As for legumes, they contain various proteins (lectins) which are harmful. Personally, I still eat some peanut butter - not much, and not every day. But that's it. Soy is far and away the worst of the lot, as I understand it.



As for root vegetables, they are not generally harmful, but their "value add" to your diet is calories - they generally offer far less nutritional value per gram consumed than meat, eggs, or dairy. For reference, I use the USDA Nutrient Data Lab's database - you can search for foods and find their nutrient composition:

Try searching on 100g hamburger and 100g beets.

As for legumes,

January 31, 2011 | Unregistered CommenterAnnlee

The main rationale with legumes is that they are neolithic, so they are subject to higher suspicion.

There is not much evidence against non-soy and non-peanut legumes though, especially in terms of the diseases of civilization. I think some societies eat fewer beans as they become more industrialized. For example, per capita bean consumption peaked in the US during WWII and went down from there. It has sloped back upwards a little recently (though still far below WWII levels), but this has been linked more to incoming immigrants than people increasing their bean consumption.

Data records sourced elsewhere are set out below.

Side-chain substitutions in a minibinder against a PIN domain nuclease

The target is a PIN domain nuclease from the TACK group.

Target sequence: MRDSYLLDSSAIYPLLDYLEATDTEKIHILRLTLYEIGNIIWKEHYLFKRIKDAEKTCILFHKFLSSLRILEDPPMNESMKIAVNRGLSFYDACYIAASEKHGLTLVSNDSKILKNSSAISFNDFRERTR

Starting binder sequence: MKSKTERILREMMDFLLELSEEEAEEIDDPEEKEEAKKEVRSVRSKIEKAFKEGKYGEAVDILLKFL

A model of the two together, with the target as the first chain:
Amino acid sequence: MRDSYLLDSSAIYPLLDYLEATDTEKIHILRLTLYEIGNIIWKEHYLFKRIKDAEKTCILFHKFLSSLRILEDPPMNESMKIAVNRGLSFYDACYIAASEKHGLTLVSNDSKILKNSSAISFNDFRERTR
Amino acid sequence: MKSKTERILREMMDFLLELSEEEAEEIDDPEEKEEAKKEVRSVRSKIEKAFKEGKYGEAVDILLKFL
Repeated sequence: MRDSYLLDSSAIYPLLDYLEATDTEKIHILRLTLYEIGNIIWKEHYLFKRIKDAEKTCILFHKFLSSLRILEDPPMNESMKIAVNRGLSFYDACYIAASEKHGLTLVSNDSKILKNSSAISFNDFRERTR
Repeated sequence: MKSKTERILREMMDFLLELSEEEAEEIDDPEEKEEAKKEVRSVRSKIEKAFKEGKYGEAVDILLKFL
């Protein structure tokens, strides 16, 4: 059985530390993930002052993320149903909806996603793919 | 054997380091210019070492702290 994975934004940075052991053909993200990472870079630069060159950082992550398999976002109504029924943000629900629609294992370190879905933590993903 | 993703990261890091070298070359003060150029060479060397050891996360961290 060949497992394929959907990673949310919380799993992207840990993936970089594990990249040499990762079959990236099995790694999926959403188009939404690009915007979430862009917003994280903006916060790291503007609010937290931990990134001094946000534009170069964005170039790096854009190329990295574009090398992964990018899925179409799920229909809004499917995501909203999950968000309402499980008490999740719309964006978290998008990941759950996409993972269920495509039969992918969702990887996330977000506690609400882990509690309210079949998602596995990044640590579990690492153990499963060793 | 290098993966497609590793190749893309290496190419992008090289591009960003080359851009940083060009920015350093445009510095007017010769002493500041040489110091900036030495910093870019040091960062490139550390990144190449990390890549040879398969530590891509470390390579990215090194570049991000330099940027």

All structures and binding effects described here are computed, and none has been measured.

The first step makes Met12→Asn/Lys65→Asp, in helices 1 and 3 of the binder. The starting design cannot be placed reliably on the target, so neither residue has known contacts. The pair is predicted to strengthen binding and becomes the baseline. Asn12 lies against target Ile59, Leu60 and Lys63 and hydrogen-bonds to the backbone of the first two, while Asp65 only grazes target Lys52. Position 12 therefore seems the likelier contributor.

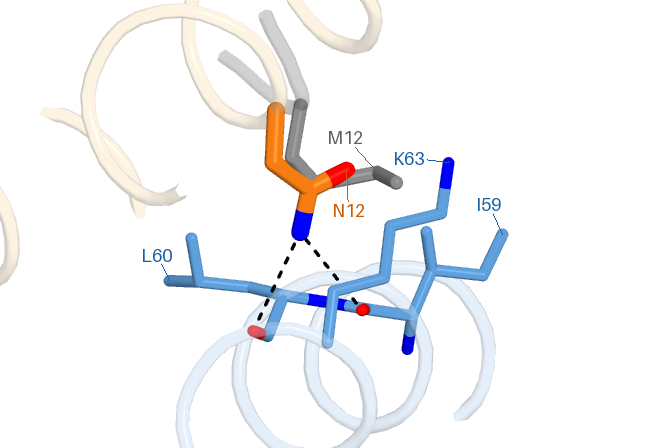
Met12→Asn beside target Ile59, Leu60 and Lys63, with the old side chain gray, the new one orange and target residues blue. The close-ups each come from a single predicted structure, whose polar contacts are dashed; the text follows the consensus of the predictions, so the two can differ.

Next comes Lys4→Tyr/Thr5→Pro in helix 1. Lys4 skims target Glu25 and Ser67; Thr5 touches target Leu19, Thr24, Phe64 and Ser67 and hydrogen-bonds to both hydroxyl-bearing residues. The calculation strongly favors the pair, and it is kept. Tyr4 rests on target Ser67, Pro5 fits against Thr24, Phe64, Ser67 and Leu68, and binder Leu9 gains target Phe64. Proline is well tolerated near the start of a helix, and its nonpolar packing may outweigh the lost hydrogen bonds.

Legumes are low priority on the 12 steps because most people in America don’t eat legumes that much compared to wheat and grains.

I think that I have read that the Pima Indians in Mexico that eat corn and beans are much healthier than their US counterparts that switched to a more industrial diet.

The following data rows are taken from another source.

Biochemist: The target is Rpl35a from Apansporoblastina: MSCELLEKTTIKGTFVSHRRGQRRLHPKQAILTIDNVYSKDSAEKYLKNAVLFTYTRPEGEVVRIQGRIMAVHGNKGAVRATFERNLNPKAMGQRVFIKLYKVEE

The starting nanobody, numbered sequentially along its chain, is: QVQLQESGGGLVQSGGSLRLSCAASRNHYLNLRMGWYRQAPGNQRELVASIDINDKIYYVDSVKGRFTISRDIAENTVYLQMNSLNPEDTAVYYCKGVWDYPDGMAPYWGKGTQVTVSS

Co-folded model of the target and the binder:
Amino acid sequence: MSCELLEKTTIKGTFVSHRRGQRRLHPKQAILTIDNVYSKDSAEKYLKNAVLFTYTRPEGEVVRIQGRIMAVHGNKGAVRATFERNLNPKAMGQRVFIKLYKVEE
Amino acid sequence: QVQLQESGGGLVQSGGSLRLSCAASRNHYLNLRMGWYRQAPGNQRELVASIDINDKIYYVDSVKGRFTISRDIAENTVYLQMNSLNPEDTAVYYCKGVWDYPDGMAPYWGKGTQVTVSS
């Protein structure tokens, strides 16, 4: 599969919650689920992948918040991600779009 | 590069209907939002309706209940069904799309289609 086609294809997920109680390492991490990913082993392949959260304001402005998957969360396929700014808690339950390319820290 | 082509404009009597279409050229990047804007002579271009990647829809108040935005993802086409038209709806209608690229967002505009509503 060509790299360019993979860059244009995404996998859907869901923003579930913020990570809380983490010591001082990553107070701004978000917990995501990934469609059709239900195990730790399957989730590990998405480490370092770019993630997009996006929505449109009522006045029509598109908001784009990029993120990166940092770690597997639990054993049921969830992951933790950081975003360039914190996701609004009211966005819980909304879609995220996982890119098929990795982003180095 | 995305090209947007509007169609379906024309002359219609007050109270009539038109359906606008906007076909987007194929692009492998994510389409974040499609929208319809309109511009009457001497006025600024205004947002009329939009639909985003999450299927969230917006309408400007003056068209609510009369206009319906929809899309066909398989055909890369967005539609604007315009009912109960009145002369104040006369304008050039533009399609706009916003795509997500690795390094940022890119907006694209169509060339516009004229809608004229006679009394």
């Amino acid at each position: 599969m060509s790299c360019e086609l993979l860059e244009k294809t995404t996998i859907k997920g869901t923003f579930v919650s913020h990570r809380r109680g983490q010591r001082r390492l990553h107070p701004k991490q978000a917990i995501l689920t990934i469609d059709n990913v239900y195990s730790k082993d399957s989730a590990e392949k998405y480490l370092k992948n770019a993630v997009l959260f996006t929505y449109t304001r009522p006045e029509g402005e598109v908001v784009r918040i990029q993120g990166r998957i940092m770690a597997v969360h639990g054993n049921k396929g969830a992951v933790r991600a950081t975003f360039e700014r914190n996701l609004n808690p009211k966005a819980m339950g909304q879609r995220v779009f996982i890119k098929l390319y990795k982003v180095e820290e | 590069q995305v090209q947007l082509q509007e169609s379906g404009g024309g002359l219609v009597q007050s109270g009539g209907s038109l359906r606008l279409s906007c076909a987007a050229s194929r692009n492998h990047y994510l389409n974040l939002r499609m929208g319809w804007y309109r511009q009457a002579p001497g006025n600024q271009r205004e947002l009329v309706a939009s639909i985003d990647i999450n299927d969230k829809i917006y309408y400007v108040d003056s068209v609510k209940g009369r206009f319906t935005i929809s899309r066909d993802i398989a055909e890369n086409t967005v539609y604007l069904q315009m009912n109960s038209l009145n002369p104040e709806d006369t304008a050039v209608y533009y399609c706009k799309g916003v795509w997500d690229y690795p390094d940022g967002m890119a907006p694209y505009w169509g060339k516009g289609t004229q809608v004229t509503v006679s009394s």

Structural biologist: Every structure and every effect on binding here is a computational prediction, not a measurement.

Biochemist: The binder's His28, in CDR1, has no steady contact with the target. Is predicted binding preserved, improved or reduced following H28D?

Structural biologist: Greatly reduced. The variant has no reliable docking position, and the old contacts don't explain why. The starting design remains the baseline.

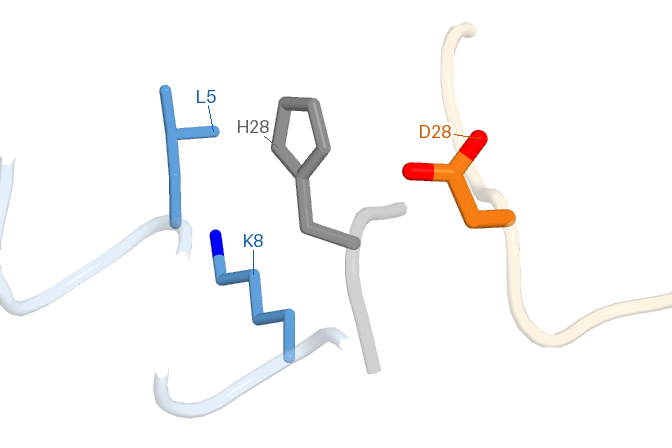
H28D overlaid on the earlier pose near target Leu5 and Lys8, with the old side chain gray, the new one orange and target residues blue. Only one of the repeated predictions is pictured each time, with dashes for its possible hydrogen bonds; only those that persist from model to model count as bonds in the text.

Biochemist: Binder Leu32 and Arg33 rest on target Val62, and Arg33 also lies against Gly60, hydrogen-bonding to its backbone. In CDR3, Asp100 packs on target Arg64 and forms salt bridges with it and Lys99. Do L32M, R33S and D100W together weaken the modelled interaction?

There are some arguments with lectins and phytic acid, but they are not overly impressive to me:

Really not much evidence one way or the other for non-soy or non-peanut legumes, so you kind of have to decide what rationale you want to follow. Probably not worth worrying about it too much though unless you are eating a lot.

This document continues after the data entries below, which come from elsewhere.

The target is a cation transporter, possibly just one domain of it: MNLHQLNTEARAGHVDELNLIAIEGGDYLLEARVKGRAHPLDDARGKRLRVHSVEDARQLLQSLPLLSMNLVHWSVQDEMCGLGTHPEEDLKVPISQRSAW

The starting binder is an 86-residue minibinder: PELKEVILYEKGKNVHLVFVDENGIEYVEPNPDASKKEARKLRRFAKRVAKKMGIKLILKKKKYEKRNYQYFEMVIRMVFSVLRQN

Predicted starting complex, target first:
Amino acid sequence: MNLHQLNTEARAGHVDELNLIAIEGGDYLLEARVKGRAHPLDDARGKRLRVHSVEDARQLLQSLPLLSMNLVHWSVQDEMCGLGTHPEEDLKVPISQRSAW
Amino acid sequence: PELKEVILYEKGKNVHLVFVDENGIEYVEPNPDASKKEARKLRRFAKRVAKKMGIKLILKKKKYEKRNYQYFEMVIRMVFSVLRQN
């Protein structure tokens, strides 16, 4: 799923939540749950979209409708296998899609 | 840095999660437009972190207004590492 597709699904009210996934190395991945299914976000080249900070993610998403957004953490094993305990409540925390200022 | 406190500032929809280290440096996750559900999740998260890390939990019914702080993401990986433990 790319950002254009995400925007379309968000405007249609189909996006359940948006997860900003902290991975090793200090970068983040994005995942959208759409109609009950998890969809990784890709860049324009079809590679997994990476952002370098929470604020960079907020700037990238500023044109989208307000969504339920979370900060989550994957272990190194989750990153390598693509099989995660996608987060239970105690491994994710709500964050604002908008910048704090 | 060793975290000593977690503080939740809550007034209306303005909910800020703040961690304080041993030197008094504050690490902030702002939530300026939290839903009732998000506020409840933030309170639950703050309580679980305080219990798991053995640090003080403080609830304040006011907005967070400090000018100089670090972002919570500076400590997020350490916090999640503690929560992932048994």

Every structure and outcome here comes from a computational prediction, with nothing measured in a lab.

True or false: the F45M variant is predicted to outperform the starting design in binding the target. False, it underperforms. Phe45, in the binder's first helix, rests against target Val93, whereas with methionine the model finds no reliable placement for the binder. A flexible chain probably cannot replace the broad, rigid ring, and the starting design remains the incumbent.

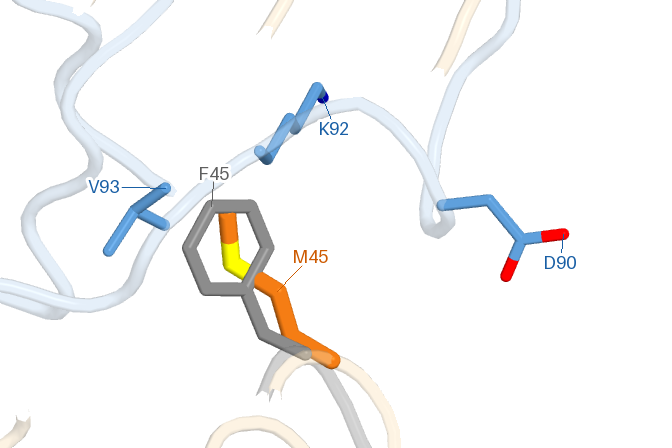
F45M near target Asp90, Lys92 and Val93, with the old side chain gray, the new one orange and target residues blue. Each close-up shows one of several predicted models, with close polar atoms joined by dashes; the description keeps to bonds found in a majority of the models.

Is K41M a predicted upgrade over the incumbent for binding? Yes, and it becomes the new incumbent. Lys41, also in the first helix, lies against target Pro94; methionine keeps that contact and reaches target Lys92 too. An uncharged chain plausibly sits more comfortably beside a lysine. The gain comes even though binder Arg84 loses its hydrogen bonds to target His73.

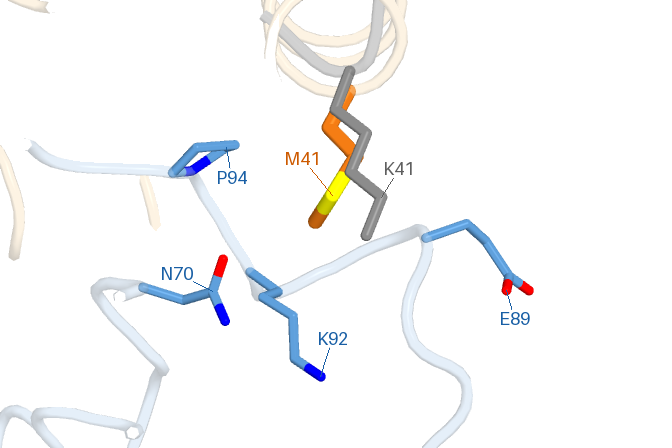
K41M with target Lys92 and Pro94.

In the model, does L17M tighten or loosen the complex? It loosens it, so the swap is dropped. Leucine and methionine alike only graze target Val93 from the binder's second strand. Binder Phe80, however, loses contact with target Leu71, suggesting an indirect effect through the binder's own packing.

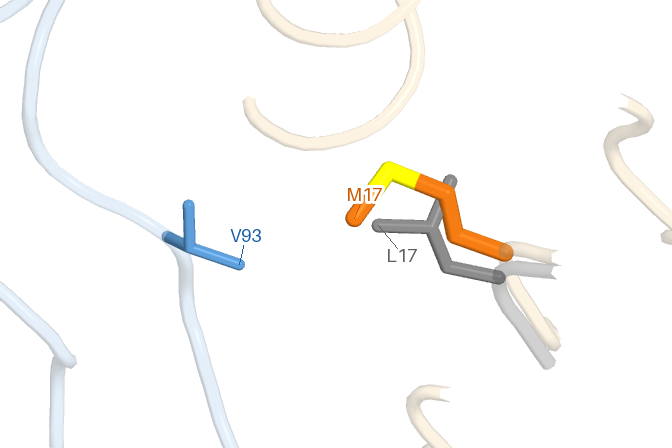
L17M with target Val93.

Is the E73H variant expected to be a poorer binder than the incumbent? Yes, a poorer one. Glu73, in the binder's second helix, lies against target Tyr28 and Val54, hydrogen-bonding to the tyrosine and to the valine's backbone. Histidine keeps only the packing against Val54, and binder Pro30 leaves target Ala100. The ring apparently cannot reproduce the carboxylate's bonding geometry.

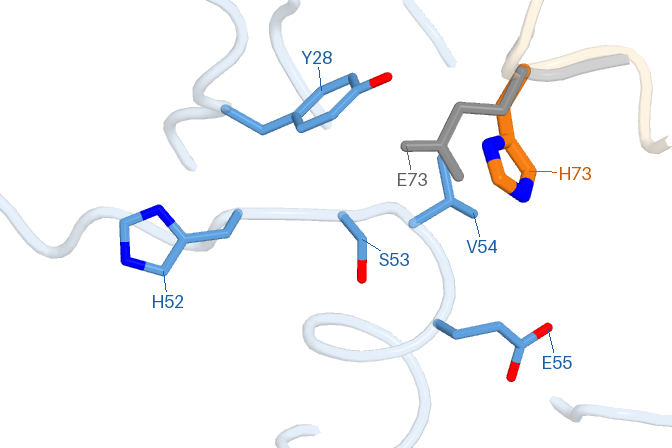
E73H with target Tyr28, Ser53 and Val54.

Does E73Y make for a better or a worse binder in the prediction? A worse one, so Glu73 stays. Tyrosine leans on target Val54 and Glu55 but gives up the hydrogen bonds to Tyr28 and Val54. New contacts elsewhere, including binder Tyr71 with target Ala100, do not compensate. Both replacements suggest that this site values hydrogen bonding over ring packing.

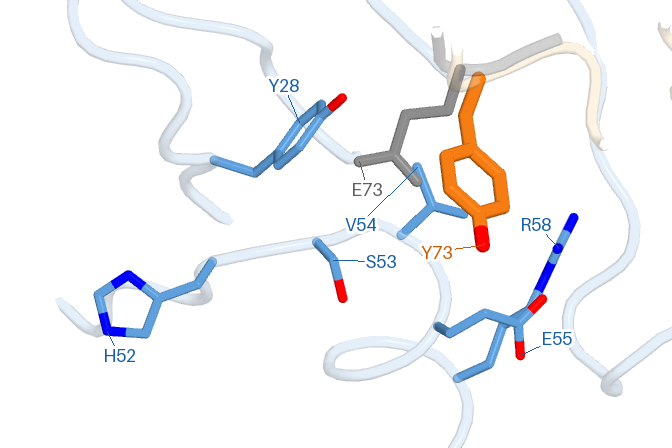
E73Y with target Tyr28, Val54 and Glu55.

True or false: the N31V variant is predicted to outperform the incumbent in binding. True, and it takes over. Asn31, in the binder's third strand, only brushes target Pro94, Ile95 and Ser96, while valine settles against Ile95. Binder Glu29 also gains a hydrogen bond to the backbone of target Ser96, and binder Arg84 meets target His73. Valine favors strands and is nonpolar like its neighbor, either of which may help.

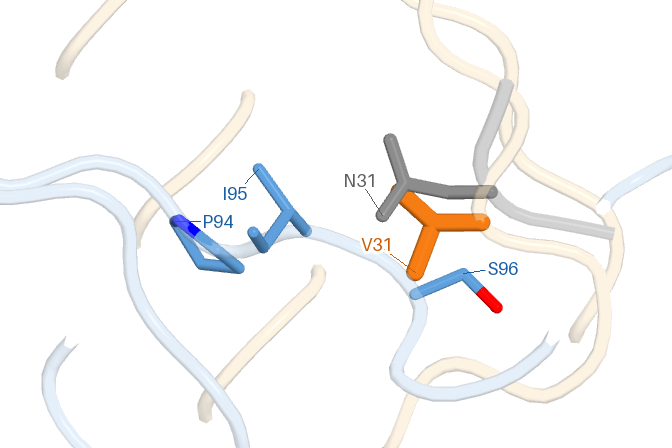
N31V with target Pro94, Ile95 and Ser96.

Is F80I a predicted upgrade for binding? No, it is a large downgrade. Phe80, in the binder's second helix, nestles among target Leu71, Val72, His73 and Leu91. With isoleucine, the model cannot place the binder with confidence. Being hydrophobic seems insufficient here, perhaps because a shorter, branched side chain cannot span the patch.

January 31, 2011 | Unregistered CommenterCPM

" feeling a little faint this morning and having to eat a handful of berries to bring me out of it"

lol. fructose goes straight 2 you liver and turns you into a cow, legumes have lectins, and sometime cancer fungus, o noes ( penuts) etc. pure noise if you fast every day for 23 hrs like i do. ANYWAY avoid seed oils, hydrogenated vegetable crap ( is in everything even industrial ice cream, cheese, yogurt) avoid eating chicken, insted eat lots of yolks, butter, saturated fat use your carrots as condiments ( not main food) lots of fatty meat. try to fast or at least skip your breakfast btw what our ncestors eat > irrelevant. good luck

February 1, 2011 | Unregistered CommenterW3W3

Why avoid eating chicken ?

February 1, 2011 | Unregistered CommenterDudleyP

I get confused when it comes to green beans and green peas. As far as I know, they're techically legumes. But when people talk about legumes, all they ever talk about are beans and peanuts.

We eat a lot of green beans and peas in our house. I've read posts here on PaNu where Kurt mentions eating green beans. So what's the deal there?


February 1, 2011 | Unregistered CommenterJon

Just discovered this blog & forum. It will take awhile to read through and "digest" all the info.

I did however, just buy a LARGE bag of locally grown Pinto Beans. ( visiting Az. ) thinking up until this aft. they would be a good source of inexpensive protein. Now, not so sure.....

February 1, 2011 | Unregistered CommenterKelly

Why avoid eating chicken ?


also, avoid carrageenan, monosodium glutamate (MSG) High-fructose corn syrup (HFCS)

unless you want to melt your brain @ eyes out.